The trial was conducted to explore the safety and efficacy of BCMA-PD1-CART cells in Relapsed/Refractory Multiple Myeloma.

Enrollment

30 estimated patients

Sex

All

Ages

14 to 80 years old

Volunteers

No Healthy Volunteers

Inclusion criteria

Male or female, aged 14 to 80 years (including 14 and 80 years old).
The diagnosis was Refractory/relapsed multiple myeloma.(Meeting 1 of the follow 3 items)

A.Primary treatment patients with no effect after first and second line treatment.

B.Patients who relapsed after complete remission and failed to respond to two kind of therapy.

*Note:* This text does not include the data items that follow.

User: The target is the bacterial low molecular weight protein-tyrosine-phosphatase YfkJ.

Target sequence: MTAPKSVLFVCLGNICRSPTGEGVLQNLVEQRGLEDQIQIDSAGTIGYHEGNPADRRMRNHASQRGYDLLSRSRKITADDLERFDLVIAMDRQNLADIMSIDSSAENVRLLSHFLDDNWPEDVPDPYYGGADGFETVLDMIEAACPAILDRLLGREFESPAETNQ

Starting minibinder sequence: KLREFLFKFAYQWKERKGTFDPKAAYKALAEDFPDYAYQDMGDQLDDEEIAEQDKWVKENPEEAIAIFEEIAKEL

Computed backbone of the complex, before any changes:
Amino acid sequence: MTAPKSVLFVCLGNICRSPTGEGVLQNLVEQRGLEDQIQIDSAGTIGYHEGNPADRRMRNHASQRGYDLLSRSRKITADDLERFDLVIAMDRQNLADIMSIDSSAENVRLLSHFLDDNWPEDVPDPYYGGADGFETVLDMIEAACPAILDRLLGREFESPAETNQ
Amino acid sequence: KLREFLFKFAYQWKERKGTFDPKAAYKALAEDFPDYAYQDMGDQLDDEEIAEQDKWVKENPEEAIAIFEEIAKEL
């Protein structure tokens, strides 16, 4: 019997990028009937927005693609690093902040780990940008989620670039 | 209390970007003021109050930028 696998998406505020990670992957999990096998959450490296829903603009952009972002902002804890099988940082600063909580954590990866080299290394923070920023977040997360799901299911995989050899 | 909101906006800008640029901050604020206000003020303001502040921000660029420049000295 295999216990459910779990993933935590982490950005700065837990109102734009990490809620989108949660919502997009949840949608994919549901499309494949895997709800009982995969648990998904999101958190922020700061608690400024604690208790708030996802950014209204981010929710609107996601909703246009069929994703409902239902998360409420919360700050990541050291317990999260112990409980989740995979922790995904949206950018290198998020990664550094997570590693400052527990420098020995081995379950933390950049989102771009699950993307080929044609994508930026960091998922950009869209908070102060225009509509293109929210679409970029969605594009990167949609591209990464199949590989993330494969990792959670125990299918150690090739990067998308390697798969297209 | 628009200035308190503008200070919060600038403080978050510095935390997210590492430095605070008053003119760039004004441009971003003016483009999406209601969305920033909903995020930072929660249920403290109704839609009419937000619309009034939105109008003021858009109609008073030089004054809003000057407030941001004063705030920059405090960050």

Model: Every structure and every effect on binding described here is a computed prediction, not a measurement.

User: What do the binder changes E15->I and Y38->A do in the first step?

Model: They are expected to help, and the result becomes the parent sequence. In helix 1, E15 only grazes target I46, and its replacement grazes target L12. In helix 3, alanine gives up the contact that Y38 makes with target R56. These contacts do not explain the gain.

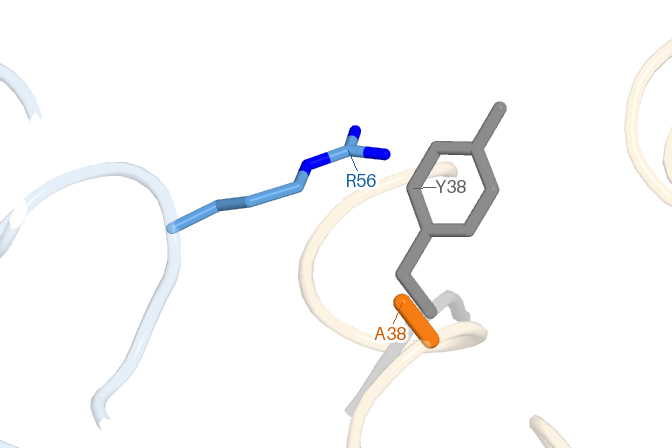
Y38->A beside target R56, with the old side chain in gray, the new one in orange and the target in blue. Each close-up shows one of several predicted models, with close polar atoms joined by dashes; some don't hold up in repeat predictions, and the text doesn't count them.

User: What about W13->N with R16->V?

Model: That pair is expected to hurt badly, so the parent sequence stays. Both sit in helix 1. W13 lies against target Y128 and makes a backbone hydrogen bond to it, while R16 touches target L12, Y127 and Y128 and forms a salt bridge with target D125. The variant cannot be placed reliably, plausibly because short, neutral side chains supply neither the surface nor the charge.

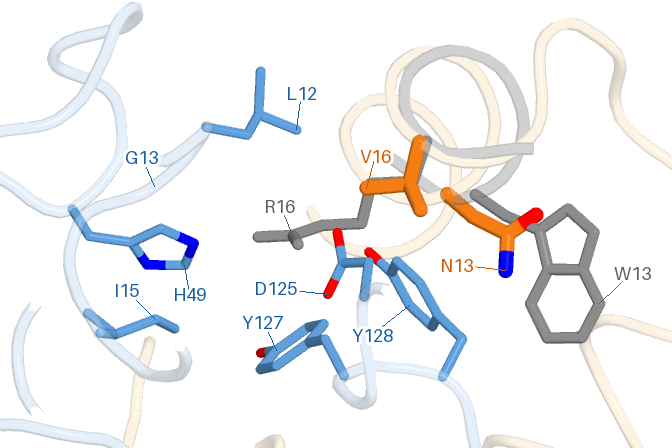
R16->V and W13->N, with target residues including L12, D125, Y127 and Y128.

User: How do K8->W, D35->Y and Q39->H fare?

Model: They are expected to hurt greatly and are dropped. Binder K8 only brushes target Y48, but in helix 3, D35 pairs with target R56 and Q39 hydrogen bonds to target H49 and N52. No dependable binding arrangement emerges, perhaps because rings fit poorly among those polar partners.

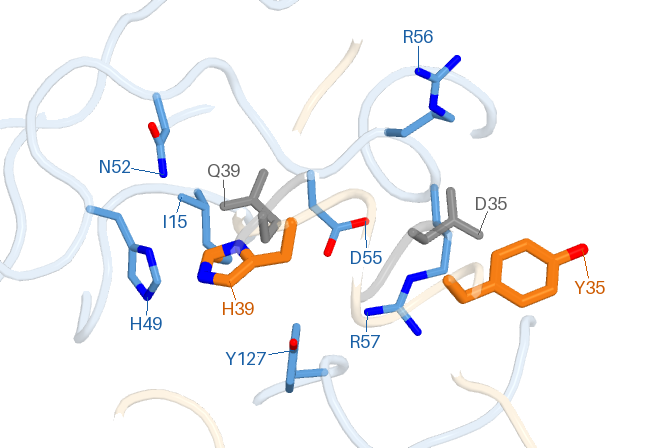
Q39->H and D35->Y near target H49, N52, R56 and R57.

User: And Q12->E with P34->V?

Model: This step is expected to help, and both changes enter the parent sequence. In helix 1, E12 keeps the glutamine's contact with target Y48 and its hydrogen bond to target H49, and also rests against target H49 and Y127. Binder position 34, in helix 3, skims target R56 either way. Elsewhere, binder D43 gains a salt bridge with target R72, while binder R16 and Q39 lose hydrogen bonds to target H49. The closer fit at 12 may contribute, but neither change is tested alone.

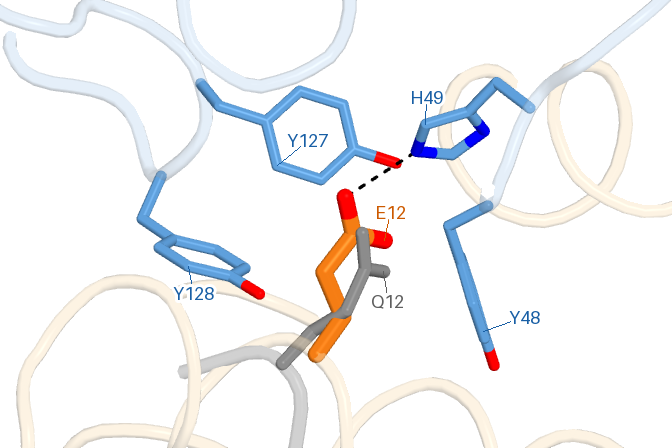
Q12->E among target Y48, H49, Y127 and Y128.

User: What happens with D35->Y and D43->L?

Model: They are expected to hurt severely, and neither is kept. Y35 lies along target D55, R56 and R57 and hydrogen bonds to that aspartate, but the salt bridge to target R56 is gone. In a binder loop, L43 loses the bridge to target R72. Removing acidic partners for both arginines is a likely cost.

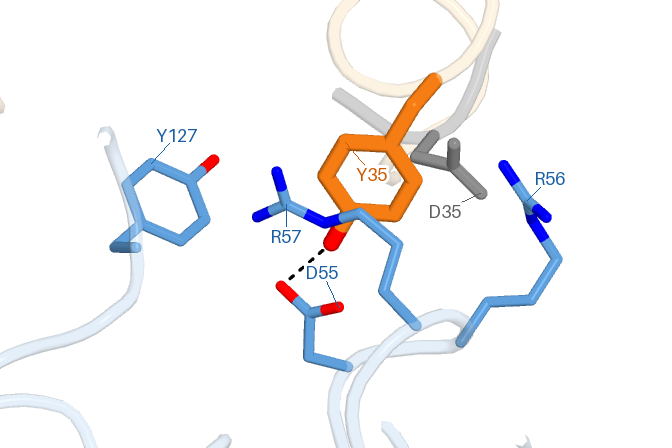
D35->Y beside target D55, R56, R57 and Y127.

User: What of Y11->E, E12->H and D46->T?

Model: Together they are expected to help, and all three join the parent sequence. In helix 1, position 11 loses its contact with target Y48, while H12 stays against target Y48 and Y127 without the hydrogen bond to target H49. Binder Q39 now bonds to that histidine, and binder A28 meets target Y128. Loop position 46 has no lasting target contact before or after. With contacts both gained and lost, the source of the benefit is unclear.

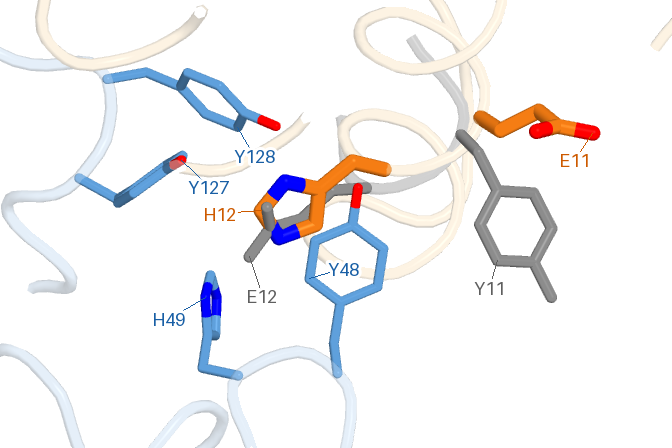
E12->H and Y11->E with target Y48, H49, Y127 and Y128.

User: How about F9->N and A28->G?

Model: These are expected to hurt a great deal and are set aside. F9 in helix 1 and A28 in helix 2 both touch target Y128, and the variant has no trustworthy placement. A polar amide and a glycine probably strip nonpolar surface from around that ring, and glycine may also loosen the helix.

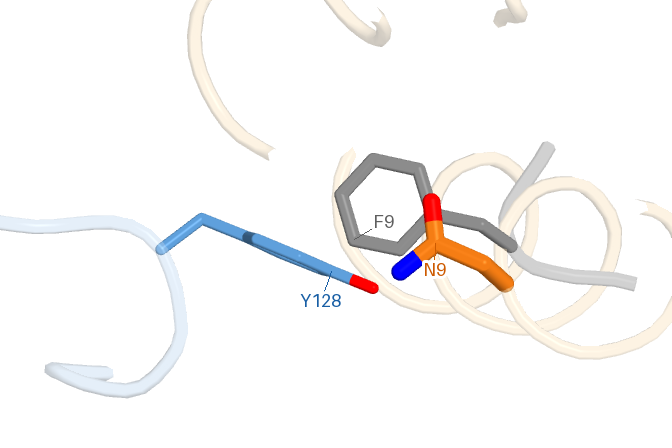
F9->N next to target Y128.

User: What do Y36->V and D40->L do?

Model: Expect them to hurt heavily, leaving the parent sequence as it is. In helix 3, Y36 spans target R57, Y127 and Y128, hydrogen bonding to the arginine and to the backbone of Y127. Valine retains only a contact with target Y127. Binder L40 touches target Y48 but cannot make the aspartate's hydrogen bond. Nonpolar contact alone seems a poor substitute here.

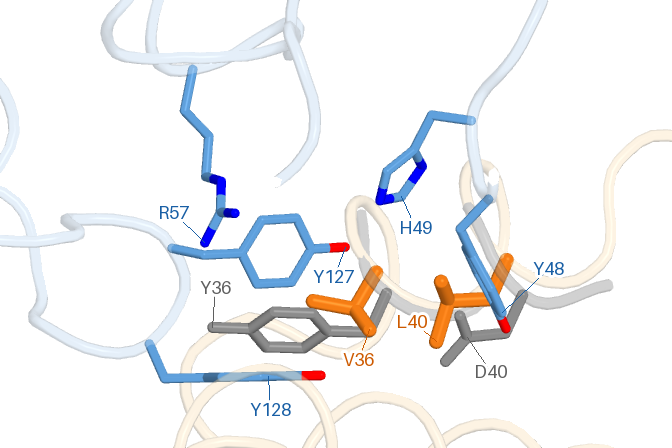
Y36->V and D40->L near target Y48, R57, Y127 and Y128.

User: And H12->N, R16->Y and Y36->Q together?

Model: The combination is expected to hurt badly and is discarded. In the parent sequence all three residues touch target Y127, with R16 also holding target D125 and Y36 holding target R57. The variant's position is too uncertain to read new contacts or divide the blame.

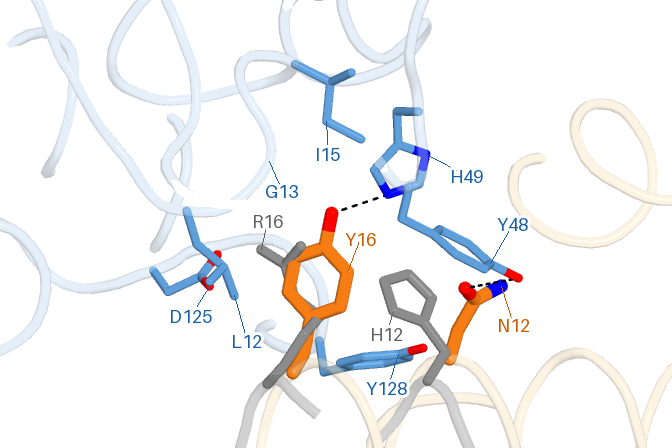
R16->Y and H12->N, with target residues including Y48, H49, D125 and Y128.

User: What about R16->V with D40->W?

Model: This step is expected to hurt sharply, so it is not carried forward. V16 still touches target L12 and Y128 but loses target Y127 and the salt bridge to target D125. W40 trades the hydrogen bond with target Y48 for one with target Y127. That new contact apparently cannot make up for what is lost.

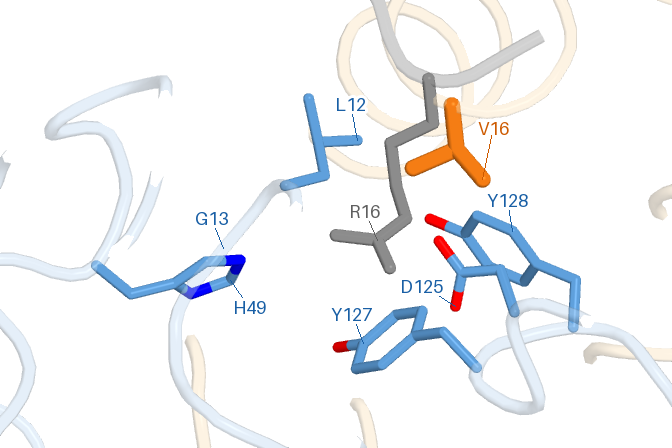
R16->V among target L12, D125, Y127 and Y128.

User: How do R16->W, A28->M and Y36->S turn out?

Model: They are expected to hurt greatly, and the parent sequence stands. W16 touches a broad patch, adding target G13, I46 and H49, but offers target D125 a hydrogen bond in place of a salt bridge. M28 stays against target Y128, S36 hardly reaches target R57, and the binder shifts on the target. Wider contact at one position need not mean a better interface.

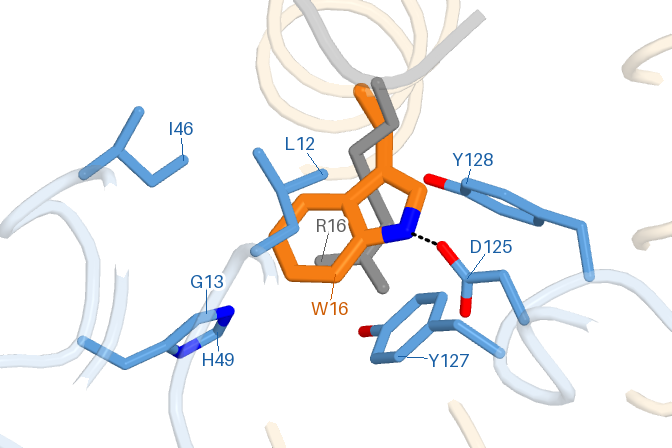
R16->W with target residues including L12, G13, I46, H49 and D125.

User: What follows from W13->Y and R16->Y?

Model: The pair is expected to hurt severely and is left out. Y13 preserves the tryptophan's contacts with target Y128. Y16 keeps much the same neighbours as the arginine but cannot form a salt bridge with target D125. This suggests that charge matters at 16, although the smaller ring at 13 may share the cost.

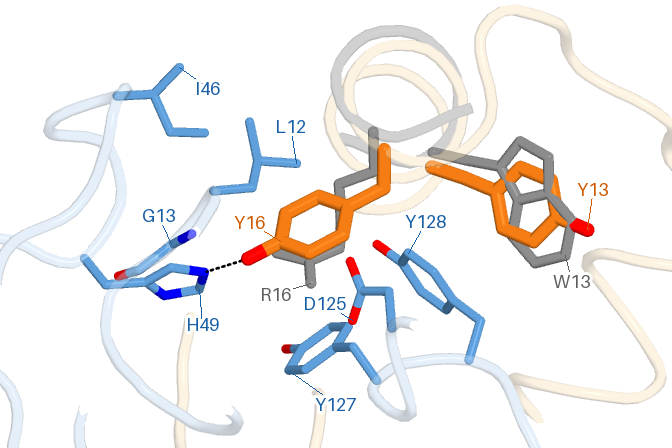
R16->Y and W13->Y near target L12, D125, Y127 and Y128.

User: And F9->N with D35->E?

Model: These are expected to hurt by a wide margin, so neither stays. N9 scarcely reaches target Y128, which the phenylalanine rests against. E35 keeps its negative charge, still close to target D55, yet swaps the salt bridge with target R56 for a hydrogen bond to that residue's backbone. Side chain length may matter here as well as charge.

C.the predicted survival is more than three months.
Flow cytometry or immunohistochemistry showed BCMA positive in tumor cells.
Patient or his or her legal guardian voluntarily participates in and signs an informed consent form.
No serious concomitant disease and major organ function is not serious abnormal.
No serious concomitant disease and major organ function is not serious abnormal.
the test meets the following indicators:

A.ALT/AST < 2.5 times the upper limit of normal (ULN) and total bilirubin≤34.2μmol/L.

B.WBC≥2.5×109/L.

C.PT/INR < 1.7 or PT was extended by less than 4 seconds.

Exclusion criteria

Women who are pregnant or breastfeeding.
Transduced positive T lymphocytes < 5% or amplified against CD3/CD28 stimulation < 5 times.
Active hepatitis B or hepatitis C, HIV/AIDS infection, any uncontrolled active infection.
Patients who are using steroid drugs throughout the body currently.
Patients who have received any gene therapy in the past.
Patients who are allergy to immunotherapy and related drugs.
Patients with heavy heart disease or poorly controlled high blood pressure.
Patients who received chemotherapy or radiation 4 weeks before the study began.
Patients who are participating in other clinical trials.